• [WHAT TO DO] Give the listing back in full, exactly as written, with the pictures removed.

• [DATA EXTRACT]

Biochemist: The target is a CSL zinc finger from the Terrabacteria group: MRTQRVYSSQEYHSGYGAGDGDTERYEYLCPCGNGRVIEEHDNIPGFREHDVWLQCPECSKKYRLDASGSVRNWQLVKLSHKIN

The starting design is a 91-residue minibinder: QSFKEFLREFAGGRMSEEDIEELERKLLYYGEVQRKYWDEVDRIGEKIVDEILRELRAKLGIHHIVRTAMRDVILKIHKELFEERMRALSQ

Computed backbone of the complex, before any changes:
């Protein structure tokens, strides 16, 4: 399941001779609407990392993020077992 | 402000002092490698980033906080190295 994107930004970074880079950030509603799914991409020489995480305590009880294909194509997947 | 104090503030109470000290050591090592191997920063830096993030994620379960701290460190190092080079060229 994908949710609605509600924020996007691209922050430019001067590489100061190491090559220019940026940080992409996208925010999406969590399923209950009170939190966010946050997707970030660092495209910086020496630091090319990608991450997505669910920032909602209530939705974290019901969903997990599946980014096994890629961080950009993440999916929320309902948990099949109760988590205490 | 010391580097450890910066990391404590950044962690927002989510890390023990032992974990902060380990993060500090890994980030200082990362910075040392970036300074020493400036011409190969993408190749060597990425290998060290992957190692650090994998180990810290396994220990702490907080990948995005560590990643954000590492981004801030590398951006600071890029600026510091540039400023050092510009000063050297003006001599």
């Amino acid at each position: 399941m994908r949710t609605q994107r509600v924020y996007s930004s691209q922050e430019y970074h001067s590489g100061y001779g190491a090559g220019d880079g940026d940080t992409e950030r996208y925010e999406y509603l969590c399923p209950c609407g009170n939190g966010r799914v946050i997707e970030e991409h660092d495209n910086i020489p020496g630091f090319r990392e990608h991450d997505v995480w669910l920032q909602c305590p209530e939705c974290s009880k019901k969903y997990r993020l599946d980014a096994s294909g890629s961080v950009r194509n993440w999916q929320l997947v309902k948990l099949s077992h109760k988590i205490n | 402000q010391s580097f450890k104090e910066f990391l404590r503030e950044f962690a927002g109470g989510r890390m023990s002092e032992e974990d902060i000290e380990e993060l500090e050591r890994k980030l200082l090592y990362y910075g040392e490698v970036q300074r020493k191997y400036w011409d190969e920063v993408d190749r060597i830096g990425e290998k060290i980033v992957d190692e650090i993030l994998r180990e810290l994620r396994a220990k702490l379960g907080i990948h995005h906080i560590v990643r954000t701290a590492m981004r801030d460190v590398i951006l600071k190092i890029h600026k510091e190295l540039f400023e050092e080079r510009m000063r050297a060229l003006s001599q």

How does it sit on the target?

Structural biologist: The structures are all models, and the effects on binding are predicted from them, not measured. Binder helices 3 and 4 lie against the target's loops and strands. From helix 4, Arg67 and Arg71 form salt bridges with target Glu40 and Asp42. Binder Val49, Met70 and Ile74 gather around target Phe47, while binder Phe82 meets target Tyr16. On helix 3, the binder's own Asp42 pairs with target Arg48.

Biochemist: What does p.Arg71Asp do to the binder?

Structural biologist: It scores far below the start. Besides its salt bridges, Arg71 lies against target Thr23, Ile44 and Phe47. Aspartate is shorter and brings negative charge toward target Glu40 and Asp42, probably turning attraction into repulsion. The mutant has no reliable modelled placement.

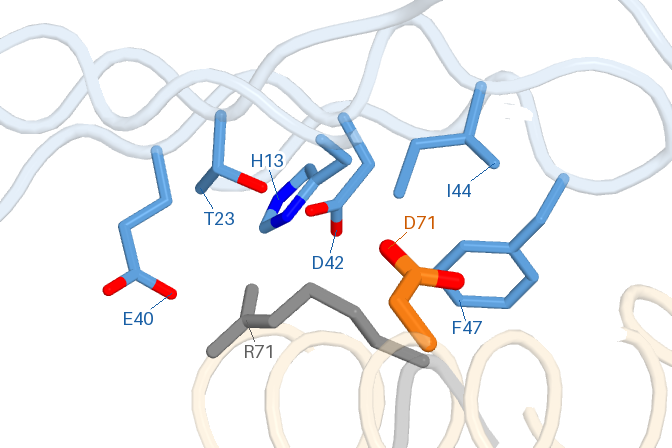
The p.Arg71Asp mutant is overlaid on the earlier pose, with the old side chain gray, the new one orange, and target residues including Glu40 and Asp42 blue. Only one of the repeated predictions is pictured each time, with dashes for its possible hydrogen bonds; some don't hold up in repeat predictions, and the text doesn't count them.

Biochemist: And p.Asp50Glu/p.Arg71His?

• [SOLUTION TO THIS PROBLEM]
Biochemist: The target is a CSL zinc finger from the Terrabacteria group: MRTQRVYSSQEYHSGYGAGDGDTERYEYLCPCGNGRVIEEHDNIPGFREHDVWLQCPECSKKYRLDASGSVRNWQLVKLSHKIN

The starting design is a 91-residue minibinder: QSFKEFLREFAGGRMSEEDIEELERKLLYYGEVQRKYWDEVDRIGEKIVDEILRELRAKLGIHHIVRTAMRDVILKIHKELFEERMRALSQ

Computed backbone of the complex, before any changes:
């Protein structure tokens, strides 16, 4: 399941001779609407990392993020077992 | 402000002092490698980033906080190295 994107930004970074880079950030509603799914991409020489995480305590009880294909194509997947 | 104090503030109470000290050591090592191997920063830096993030994620379960701290460190190092080079060229 994908949710609605509600924020996007691209922050430019001067590489100061190491090559220019940026940080992409996208925010999406969590399923209950009170939190966010946050997707970030660092495209910086020496630091090319990608991450997505669910920032909602209530939705974290019901969903997990599946980014096994890629961080950009993440999916929320309902948990099949109760988590205490 | 010391580097450890910066990391404590950044962690927002989510890390023990032992974990902060380990993060500090890994980030200082990362910075040392970036300074020493400036011409190969993408190749060597990425290998060290992957190692650090994998180990810290396994220990702490907080990948995005560590990643954000590492981004801030590398951006600071890029600026510091540039400023050092510009000063050297003006001599």
């Amino acid at each position: 399941m994908r949710t609605q994107r509600v924020y996007s930004s691209q922050e430019y970074h001067s590489g100061y001779g190491a090559g220019d880079g940026d940080t992409e950030r996208y925010e999406y509603l969590c399923p209950c609407g009170n939190g966010r799914v946050i997707e970030e991409h660092d495209n910086i020489p020496g630091f090319r990392e990608h991450d997505v995480w669910l920032q909602c305590p209530e939705c974290s009880k019901k969903y997990r993020l599946d980014a096994s294909g890629s961080v950009r194509n993440w999916q929320l997947v309902k948990l099949s077992h109760k988590i205490n | 402000q010391s580097f450890k104090e910066f990391l404590r503030e950044f962690a927002g109470g989510r890390m023990s002092e032992e974990d902060i000290e380990e993060l500090e050591r890994k980030l200082l090592y990362y910075g040392e490698v970036q300074r020493k191997y400036w011409d190969e920063v993408d190749r060597i830096g990425e290998k060290i980033v992957d190692e650090i993030l994998r180990e810290l994620r396994a220990k702490l379960g907080i990948h995005h906080i560590v990643r954000t701290a590492m981004r801030d460190v590398i951006l600071k190092i890029h600026k510091e190295l540039f400023e050092e080079r510009m000063r050297a060229l003006s001599q």

How does it sit on the target?

Structural biologist: The structures are all models, and the effects on binding are predicted from them, not measured. Binder helices 3 and 4 lie against the target's loops and strands. From helix 4, Arg67 and Arg71 form salt bridges with target Glu40 and Asp42. Binder Val49, Met70 and Ile74 gather around target Phe47, while binder Phe82 meets target Tyr16. On helix 3, the binder's own Asp42 pairs with target Arg48.

Biochemist: What does p.Arg71Asp do to the binder?

Structural biologist: It scores far below the start. Besides its salt bridges, Arg71 lies against target Thr23, Ile44 and Phe47. Aspartate is shorter and brings negative charge toward target Glu40 and Asp42, probably turning attraction into repulsion. The mutant has no reliable modelled placement.

The p.Arg71Asp mutant is overlaid on the earlier pose, with the old side chain gray, the new one orange, and target residues including Glu40 and Asp42 blue. Only one of the repeated predictions is pictured each time, with dashes for its possible hydrogen bonds; some don't hold up in repeat predictions, and the text doesn't count them.

Biochemist: And p.Asp50Glu/p.Arg71His?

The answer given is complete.